##### DATASET CONTENT

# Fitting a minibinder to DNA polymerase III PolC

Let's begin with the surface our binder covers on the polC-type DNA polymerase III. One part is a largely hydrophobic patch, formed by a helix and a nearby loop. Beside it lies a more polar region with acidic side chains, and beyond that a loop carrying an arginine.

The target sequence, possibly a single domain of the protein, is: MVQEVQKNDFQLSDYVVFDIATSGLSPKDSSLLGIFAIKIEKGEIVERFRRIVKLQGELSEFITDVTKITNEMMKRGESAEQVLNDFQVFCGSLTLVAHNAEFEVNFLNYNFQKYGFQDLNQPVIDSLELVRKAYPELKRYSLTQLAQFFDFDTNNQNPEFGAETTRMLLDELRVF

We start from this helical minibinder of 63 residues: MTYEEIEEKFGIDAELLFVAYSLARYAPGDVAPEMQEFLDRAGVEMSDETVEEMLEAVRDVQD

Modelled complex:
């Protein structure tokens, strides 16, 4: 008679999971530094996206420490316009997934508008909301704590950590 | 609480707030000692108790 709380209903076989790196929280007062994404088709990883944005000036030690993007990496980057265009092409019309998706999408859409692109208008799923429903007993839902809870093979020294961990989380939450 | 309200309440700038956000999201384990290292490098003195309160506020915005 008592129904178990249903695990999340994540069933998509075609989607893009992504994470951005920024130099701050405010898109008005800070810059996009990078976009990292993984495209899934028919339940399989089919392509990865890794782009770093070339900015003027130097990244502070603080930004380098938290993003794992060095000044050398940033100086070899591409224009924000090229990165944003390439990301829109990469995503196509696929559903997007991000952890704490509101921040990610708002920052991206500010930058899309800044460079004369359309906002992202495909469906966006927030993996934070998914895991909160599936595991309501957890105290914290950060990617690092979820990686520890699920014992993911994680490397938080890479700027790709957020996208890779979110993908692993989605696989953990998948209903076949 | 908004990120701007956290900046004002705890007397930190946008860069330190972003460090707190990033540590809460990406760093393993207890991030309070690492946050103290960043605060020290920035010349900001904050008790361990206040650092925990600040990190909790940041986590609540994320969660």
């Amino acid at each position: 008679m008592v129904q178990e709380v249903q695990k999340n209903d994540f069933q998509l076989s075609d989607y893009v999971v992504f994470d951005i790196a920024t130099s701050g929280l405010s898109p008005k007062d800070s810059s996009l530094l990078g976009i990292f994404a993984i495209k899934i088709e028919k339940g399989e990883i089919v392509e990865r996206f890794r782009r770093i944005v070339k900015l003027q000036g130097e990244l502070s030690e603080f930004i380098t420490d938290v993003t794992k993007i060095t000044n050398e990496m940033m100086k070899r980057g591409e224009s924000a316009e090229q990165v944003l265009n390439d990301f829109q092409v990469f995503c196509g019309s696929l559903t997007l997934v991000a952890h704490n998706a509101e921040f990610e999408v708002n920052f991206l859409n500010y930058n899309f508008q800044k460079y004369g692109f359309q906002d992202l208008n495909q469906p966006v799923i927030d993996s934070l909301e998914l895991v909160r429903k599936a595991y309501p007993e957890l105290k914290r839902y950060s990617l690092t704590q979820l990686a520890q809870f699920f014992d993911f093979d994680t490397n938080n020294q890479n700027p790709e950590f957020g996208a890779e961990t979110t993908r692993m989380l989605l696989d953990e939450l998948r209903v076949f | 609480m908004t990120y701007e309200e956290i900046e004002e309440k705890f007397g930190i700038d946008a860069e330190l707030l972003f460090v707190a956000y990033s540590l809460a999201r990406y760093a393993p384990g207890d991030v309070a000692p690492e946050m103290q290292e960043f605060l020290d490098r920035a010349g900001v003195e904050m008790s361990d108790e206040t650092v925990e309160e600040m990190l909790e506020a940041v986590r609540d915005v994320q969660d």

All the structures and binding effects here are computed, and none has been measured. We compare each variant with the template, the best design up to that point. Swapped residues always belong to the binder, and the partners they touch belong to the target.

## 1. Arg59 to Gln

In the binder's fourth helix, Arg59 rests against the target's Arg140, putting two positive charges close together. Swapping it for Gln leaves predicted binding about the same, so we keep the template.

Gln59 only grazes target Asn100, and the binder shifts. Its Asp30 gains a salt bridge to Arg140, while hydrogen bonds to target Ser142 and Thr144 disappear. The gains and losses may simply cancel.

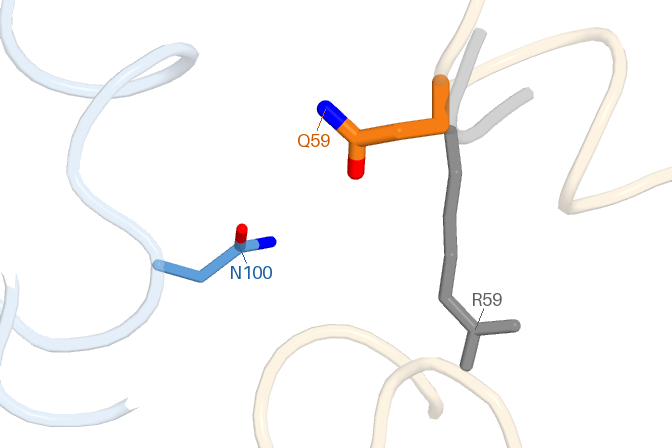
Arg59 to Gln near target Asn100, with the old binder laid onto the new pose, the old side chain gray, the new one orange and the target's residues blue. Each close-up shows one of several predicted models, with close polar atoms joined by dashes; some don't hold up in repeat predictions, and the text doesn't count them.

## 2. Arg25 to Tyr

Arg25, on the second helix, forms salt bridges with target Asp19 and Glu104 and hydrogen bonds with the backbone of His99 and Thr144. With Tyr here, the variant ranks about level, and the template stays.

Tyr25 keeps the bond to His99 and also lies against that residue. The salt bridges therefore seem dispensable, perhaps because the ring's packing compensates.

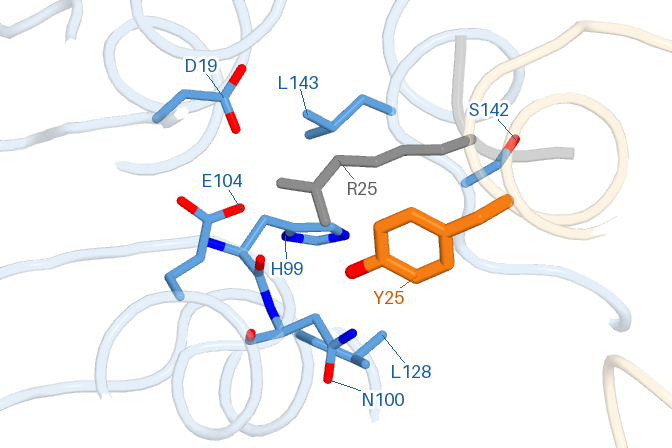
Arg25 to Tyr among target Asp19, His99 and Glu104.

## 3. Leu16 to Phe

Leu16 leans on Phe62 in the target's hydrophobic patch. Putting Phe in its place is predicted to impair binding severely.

##########

(WORK TO COMPLETE): Take the lines from the one holding "In the binder's" through the final line of the listing above and copy them exactly, both ends included, with no pictures.

(REPLY TO THE TASK):
In the binder's fourth helix, Arg59 rests against the target's Arg140, putting two positive charges close together. Swapping it for Gln leaves predicted binding about the same, so we keep the template.

Gln59 only grazes target Asn100, and the binder shifts. Its Asp30 gains a salt bridge to Arg140, while hydrogen bonds to target Ser142 and Thr144 disappear. The gains and losses may simply cancel.

Arg59 to Gln near target Asn100, with the old binder laid onto the new pose, the old side chain gray, the new one orange and the target's residues blue. Each close-up shows one of several predicted models, with close polar atoms joined by dashes; some don't hold up in repeat predictions, and the text doesn't count them.

## 2. Arg25 to Tyr

Arg25, on the second helix, forms salt bridges with target Asp19 and Glu104 and hydrogen bonds with the backbone of His99 and Thr144. With Tyr here, the variant ranks about level, and the template stays.

Tyr25 keeps the bond to His99 and also lies against that residue. The salt bridges therefore seem dispensable, perhaps because the ring's packing compensates.

Arg25 to Tyr among target Asp19, His99 and Glu104.

## 3. Leu16 to Phe

Leu16 leans on Phe62 in the target's hydrophobic patch. Putting Phe in its place is predicted to impair binding severely.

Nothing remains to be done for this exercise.